WHAT YOU WILL DO.
Where does the string "Repeated" occur in the records below? Copy every line that holds it.
DATA RECORDS section start
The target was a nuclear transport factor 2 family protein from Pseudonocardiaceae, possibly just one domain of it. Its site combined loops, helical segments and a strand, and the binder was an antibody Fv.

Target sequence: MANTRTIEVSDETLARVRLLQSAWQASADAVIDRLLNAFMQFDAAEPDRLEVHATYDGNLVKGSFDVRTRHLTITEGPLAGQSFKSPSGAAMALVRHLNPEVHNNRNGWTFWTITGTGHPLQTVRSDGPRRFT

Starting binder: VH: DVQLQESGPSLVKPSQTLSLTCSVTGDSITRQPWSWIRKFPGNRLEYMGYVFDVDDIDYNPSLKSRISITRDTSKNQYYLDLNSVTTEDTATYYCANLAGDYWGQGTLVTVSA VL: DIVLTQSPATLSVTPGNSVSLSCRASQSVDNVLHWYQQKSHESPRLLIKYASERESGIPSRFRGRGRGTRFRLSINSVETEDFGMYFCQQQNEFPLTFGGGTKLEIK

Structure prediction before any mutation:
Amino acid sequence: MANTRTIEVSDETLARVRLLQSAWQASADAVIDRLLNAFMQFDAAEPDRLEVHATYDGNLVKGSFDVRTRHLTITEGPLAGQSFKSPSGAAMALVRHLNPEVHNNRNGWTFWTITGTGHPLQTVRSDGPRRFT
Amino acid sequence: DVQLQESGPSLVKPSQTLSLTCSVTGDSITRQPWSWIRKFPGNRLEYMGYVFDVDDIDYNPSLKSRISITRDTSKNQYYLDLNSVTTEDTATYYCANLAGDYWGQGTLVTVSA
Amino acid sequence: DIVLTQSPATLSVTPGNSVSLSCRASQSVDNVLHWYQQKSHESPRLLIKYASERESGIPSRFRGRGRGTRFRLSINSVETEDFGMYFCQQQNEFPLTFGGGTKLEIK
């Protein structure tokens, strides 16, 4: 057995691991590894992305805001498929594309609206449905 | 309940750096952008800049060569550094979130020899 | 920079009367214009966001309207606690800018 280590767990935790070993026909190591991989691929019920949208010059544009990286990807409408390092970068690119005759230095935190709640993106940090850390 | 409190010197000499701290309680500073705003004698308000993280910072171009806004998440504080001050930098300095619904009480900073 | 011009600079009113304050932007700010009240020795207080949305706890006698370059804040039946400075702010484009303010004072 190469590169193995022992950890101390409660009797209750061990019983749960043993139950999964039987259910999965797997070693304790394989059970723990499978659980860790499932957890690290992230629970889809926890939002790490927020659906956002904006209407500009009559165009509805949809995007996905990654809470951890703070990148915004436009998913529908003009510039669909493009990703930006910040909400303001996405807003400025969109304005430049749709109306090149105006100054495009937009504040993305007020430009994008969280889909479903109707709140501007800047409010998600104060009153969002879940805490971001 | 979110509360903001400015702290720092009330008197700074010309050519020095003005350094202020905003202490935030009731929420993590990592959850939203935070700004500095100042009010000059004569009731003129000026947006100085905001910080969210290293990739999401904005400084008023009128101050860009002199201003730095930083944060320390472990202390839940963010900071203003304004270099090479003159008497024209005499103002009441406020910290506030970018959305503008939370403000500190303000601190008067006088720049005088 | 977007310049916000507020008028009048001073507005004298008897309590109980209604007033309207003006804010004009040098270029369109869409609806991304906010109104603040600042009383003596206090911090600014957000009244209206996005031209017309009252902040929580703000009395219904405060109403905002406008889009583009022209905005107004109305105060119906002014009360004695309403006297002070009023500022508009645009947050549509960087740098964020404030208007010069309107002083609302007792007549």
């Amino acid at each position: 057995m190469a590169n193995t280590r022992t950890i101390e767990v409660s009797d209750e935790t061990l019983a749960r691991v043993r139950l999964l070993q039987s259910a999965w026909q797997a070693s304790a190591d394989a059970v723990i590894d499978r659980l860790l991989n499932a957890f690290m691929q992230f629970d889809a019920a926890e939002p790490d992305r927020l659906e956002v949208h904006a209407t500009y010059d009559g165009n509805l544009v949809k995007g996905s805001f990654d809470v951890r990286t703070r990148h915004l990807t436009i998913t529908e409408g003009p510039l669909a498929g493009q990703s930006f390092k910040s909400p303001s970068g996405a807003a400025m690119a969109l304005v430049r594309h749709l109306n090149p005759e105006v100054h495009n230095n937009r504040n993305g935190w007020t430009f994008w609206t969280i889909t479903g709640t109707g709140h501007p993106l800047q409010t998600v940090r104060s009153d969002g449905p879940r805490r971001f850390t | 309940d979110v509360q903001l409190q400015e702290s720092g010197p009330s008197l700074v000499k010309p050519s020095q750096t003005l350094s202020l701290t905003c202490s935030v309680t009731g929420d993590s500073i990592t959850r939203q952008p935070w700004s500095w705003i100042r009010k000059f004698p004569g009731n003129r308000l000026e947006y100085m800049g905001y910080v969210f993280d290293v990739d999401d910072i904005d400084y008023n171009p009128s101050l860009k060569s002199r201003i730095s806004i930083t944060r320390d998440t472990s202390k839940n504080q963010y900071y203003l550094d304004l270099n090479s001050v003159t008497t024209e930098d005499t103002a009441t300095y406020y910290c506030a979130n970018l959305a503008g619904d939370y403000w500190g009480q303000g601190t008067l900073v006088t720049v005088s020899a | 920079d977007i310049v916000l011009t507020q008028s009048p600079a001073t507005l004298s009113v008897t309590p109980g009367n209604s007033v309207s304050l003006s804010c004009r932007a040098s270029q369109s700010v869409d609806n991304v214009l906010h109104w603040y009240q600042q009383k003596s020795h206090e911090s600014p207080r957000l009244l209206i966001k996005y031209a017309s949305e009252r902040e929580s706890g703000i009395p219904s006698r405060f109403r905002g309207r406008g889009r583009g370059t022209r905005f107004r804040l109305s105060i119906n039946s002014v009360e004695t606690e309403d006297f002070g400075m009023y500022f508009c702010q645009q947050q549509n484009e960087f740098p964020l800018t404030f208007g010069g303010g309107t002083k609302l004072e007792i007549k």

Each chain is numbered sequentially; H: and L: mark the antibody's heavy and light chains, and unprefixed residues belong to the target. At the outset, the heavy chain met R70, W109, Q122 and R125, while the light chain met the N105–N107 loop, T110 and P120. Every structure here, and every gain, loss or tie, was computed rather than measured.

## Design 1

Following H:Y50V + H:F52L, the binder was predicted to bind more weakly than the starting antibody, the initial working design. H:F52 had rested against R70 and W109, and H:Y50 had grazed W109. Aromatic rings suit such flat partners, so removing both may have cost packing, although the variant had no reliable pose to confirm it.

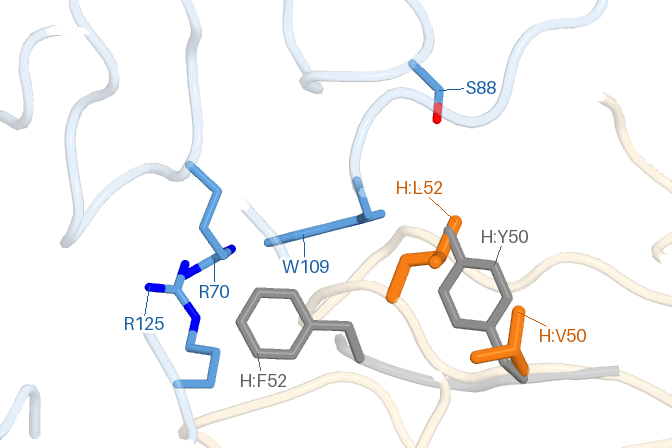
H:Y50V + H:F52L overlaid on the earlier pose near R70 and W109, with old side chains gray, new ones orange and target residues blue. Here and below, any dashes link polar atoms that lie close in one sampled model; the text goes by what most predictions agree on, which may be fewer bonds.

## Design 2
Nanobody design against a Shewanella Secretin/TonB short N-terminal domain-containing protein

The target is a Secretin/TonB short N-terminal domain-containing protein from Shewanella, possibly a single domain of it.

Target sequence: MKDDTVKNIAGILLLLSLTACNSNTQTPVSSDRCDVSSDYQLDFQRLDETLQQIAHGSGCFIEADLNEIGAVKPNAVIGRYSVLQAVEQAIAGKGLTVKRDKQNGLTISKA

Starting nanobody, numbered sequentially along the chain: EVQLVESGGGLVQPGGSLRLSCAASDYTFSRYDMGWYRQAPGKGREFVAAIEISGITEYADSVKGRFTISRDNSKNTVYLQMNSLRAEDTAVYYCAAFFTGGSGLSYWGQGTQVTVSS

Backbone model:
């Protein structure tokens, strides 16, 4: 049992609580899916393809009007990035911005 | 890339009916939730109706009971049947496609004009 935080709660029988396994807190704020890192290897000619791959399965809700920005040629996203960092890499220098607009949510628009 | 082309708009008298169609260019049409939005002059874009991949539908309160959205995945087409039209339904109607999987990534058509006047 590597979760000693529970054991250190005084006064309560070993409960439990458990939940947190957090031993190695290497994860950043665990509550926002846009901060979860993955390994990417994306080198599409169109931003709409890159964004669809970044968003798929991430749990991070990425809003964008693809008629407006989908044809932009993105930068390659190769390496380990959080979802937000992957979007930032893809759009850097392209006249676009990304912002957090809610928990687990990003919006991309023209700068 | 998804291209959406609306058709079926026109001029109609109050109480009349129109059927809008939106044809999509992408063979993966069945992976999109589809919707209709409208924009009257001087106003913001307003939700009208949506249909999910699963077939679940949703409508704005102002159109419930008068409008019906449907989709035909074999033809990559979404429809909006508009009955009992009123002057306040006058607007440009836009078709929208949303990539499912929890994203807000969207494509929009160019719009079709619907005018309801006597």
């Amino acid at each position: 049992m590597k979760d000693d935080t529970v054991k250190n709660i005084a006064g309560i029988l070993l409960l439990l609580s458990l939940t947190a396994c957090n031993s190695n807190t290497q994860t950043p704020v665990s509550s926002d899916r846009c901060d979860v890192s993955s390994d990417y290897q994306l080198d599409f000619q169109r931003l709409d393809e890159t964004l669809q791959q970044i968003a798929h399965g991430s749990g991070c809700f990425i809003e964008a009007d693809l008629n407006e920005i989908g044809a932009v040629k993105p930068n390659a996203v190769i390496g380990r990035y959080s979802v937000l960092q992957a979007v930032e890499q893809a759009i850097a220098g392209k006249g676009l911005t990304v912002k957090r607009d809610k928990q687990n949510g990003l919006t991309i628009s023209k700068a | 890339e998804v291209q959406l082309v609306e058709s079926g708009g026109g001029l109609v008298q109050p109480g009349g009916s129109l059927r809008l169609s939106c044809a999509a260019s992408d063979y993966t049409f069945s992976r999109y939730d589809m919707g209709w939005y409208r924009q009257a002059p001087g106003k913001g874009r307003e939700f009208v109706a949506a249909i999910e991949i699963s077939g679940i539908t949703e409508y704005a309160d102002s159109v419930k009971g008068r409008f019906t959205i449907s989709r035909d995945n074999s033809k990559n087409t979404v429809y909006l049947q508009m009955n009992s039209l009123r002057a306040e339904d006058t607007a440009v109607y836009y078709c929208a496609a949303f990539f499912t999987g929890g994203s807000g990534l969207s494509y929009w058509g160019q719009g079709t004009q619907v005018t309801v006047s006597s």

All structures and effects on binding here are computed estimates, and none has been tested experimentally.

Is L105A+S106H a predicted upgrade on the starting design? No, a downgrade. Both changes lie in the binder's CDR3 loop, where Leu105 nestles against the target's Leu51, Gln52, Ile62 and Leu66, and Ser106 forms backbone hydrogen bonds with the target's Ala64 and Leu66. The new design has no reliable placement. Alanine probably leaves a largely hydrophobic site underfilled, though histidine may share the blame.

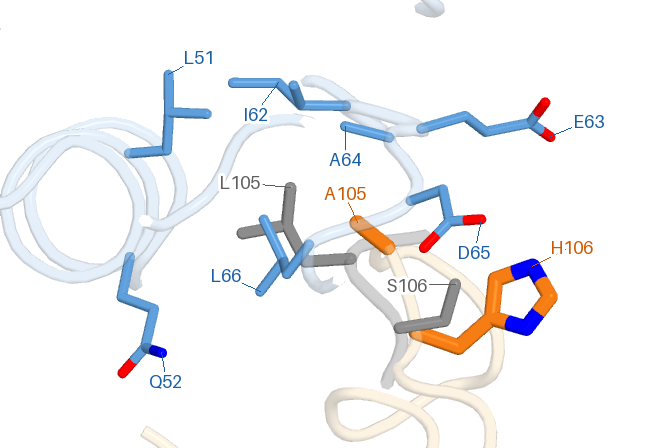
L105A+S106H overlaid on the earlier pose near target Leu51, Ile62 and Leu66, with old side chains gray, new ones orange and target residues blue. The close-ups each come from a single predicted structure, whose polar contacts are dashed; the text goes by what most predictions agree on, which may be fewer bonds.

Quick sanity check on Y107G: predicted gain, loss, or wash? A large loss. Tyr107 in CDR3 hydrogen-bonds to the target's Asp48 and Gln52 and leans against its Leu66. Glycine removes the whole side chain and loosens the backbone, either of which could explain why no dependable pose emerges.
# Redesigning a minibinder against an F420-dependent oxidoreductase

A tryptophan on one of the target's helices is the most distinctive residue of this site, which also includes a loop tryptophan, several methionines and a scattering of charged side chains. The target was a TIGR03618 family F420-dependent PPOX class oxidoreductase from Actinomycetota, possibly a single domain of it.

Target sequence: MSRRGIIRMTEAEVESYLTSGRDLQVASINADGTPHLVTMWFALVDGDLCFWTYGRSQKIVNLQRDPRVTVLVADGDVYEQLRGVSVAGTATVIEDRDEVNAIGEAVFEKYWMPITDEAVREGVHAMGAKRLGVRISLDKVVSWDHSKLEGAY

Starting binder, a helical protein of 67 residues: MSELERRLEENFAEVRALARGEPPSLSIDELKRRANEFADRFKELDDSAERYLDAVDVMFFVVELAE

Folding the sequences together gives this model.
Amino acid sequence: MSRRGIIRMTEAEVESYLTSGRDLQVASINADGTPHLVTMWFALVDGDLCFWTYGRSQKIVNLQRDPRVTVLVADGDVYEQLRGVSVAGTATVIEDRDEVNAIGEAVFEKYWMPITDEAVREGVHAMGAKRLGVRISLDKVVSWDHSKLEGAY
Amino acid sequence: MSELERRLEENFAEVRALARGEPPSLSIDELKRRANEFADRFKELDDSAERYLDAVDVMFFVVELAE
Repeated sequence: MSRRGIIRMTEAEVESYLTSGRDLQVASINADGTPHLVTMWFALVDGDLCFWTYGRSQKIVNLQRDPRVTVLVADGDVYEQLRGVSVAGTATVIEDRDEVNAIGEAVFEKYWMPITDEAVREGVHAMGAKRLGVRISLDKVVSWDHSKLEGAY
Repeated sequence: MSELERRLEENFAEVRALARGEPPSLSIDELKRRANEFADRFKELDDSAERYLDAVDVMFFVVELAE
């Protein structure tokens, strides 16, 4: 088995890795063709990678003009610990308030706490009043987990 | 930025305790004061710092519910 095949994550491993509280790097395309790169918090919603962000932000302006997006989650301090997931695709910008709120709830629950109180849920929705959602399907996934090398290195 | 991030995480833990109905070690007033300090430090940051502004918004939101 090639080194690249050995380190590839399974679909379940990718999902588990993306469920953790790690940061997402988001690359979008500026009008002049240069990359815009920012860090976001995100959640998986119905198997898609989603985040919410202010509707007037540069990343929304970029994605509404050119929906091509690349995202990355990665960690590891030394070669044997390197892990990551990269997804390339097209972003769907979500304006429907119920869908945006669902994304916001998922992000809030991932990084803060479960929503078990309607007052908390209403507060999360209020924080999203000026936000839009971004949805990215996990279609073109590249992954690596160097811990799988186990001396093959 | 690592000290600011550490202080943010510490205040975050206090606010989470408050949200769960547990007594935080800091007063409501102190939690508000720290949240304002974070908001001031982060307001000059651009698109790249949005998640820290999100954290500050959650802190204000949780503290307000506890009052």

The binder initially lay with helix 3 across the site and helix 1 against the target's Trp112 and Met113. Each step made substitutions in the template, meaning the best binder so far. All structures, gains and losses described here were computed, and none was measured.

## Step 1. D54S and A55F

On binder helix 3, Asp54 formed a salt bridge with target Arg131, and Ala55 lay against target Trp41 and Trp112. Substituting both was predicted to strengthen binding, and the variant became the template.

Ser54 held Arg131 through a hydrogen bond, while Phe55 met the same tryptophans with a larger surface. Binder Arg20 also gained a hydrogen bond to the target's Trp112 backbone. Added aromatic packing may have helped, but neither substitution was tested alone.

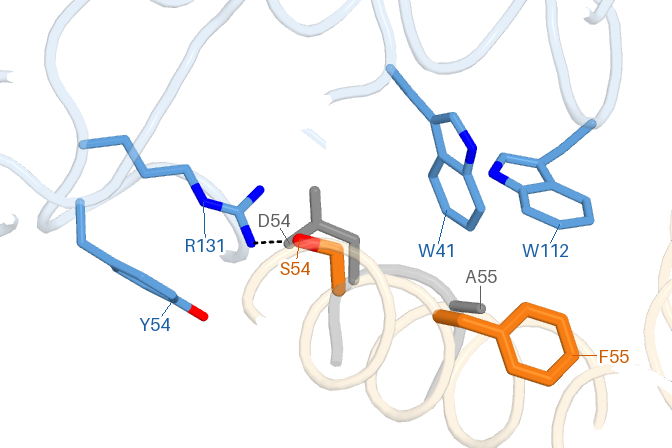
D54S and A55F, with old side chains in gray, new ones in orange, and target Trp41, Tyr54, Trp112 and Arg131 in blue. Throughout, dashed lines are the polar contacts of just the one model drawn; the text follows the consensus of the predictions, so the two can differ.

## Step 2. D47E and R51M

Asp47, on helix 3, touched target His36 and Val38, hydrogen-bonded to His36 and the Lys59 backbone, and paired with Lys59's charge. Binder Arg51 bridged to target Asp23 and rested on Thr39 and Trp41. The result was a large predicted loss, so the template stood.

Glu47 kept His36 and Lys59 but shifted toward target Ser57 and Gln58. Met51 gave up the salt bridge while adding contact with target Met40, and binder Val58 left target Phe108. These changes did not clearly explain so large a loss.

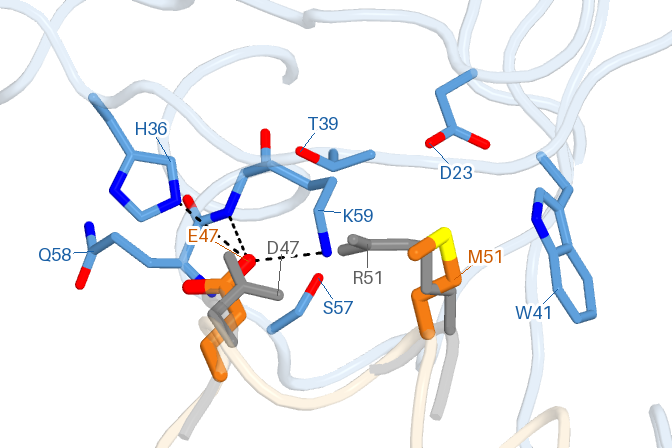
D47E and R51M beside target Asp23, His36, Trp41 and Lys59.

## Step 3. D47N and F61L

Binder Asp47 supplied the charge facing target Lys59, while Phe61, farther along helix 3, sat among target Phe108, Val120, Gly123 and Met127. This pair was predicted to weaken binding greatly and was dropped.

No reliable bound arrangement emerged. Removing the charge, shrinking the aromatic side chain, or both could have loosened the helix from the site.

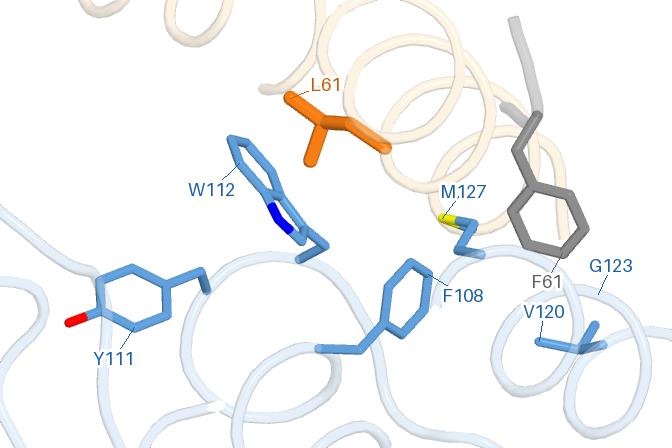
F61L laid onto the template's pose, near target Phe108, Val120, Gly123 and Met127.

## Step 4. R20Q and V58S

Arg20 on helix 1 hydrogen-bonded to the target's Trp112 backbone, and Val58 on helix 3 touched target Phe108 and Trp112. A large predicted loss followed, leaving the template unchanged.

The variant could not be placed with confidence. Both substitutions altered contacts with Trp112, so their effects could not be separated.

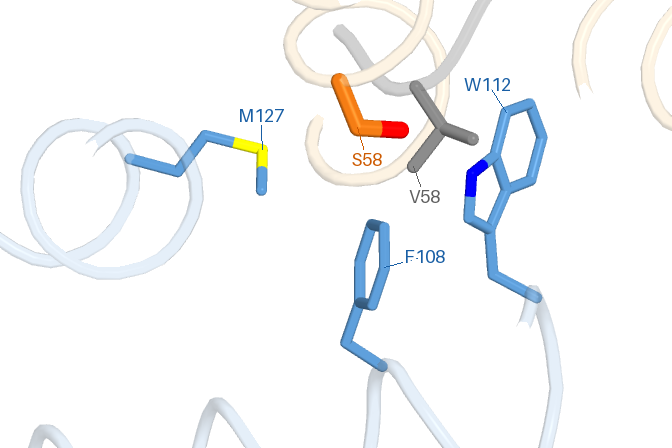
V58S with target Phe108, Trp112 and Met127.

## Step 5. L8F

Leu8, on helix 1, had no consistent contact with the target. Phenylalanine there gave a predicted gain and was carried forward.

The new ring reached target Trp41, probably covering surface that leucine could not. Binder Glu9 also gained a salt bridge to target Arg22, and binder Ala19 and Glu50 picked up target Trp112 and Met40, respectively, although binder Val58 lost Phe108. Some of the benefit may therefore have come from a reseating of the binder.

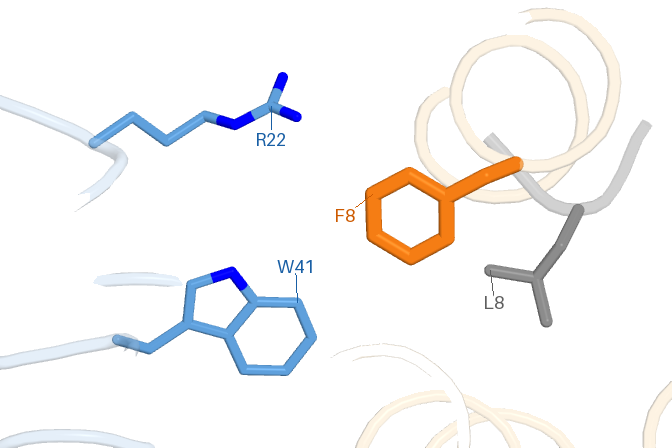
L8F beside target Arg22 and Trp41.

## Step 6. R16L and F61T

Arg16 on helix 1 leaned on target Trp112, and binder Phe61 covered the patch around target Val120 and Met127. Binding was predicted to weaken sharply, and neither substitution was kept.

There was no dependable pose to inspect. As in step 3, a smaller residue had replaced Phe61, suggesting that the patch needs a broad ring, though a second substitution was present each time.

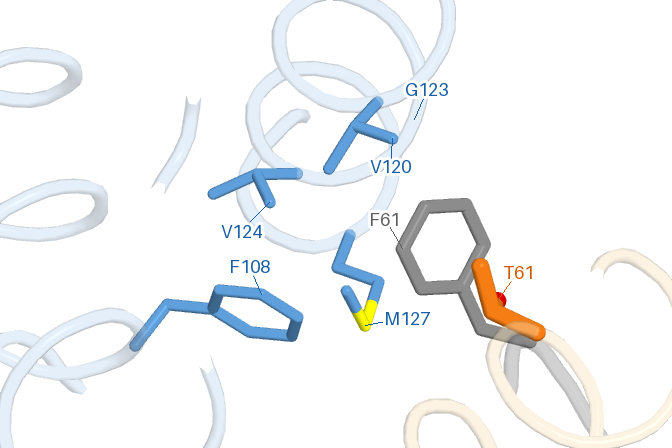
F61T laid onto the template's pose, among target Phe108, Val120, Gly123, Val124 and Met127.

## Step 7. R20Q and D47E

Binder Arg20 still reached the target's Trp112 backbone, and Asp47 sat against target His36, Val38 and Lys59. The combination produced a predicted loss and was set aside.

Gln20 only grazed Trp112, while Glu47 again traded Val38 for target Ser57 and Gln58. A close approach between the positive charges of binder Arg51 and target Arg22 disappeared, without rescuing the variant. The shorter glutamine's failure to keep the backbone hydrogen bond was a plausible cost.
DATA RECORDS section end
EXERCISE ANSWER.
Repeated sequence: MSRRGIIRMTEAEVESYLTSGRDLQVASINADGTPHLVTMWFALVDGDLCFWTYGRSQKIVNLQRDPRVTVLVADGDVYEQLRGVSVAGTATVIEDRDEVNAIGEAVFEKYWMPITDEAVREGVHAMGAKRLGVRISLDKVVSWDHSKLEGAY
Repeated sequence: MSELERRLEENFAEVRALARGEPPSLSIDELKRRANEFADRFKELDDSAERYLDAVDVMFFVVELAE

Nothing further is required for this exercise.